Response rates doubled with topotecan/cisplatin over cisplatin alone. Responses were seen in 36 of 147 patients (27%) on the combination, compared with 18 of 146 (13%) with single-agent therapy (P = .004). There were 14 complete responses with the combination (10%) and 4 (3%) with the single agent. Stable disease was achieved in 45% and 50%, respectively, and progressive disease was seen in 28% vs 37% of patients.
Improvements in response rate translated into survival improvements. Median progression-free survival was signifi-cantly better with the combination (4.6 months vs 2.9 months) as was median overall survival (9.4 months vs 6.5 months). These outcomes yielded hazard ratios of 0.76 for progression-free survival (P = .014) and 0.76 for overall survival (P = .017), for a 24% reduction in the risk of dying in patients taking the combination.
The results were the most favorable in the 40% of patients who had not received prior cisplatin as a radiosensitizer, although prior cisplatin therapy did not hold up as an independent predictor in a multivariate analysis.
Timing of Relapse
Timing of relapse after the primary treatment did prove to be a factor that affected efficacy of treatment.
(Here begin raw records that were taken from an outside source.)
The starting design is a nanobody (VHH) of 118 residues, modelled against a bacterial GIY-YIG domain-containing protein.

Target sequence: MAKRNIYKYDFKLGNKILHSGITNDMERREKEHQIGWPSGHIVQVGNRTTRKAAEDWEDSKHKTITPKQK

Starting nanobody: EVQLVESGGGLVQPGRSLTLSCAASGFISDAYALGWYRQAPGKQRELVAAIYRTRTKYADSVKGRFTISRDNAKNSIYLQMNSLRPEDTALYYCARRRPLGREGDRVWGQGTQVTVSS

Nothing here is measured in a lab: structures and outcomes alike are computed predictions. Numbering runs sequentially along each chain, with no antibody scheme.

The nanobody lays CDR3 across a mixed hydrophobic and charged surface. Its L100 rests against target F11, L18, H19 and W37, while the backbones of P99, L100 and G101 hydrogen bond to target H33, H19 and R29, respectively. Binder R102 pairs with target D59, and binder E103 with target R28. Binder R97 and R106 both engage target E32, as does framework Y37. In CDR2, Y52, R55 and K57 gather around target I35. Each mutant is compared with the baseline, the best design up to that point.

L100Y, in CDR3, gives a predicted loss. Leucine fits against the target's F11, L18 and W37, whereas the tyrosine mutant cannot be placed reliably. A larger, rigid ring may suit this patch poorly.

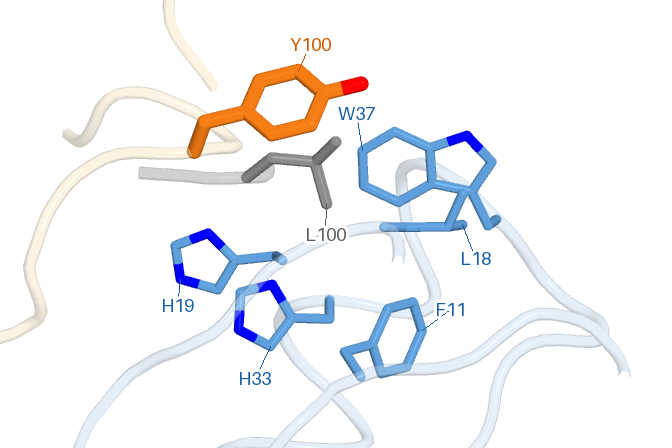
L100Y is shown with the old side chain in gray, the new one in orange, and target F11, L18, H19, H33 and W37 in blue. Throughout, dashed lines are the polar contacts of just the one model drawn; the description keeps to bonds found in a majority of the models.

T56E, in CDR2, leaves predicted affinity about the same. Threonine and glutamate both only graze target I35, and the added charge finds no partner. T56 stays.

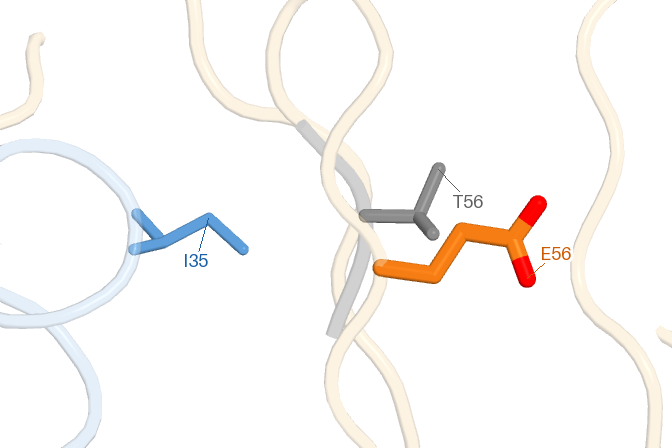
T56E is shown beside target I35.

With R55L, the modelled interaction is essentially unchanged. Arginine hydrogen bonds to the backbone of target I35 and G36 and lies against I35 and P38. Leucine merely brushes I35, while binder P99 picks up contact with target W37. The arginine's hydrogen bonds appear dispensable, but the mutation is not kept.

Patients who relapsed early (less than 6 months) had worse outcomes, while the hazard ratios improved progressively by each 6-month interval between initial diagnosis and recurrence. "The time from diagnosis to treatment of recurrent disease does significantly impact both progression-free and overall survival and should be considered an independent risk factor in future clinical trials," Dr. Long suggested.
He noted that 3-year survival was 70% for patients who had no relapses within 3 years of diagnosis. "The best responses to the combination were seen in patients who relapsed the latest," he said.
Toxicities
Grade 3-4 toxicities were similar for the combination and the single agent, except for more hematologic toxicity (70% vs 1%, respectively). Other major toxicities for the combination vs the single agent: anemia, 37% vs 23%; febrile neutropenia/infection, 16% vs 8%; nausea, 13% vs 8%; emesis, 14% vs 8%; and metabolic abnormalities, 12% vs 10%.
In a poster presentation, Bradley J. Monk, MD, of the University of California School of Medicine, Irvine, showed that quality of life was similar between the combination arm and single-agent arm. This was assessed using a number of validated quality-of-life instruments.
"We have a slightly more toxic regimen that is well tolerated and produces a doubling in response and an improve-ment in survival. The only caveat with GOG 179 is that it’s an early first step," Dr. Long commented. "We still have a long way to go before we can say we are curing this disease in its advanced stage."
The findings from this study have led the GOG to mount GOG 204, which will compare topotecan, paclitaxel, vinorelbine (Navelbine), and gemcitabine (Gemzar) in four cisplatin-based doublets.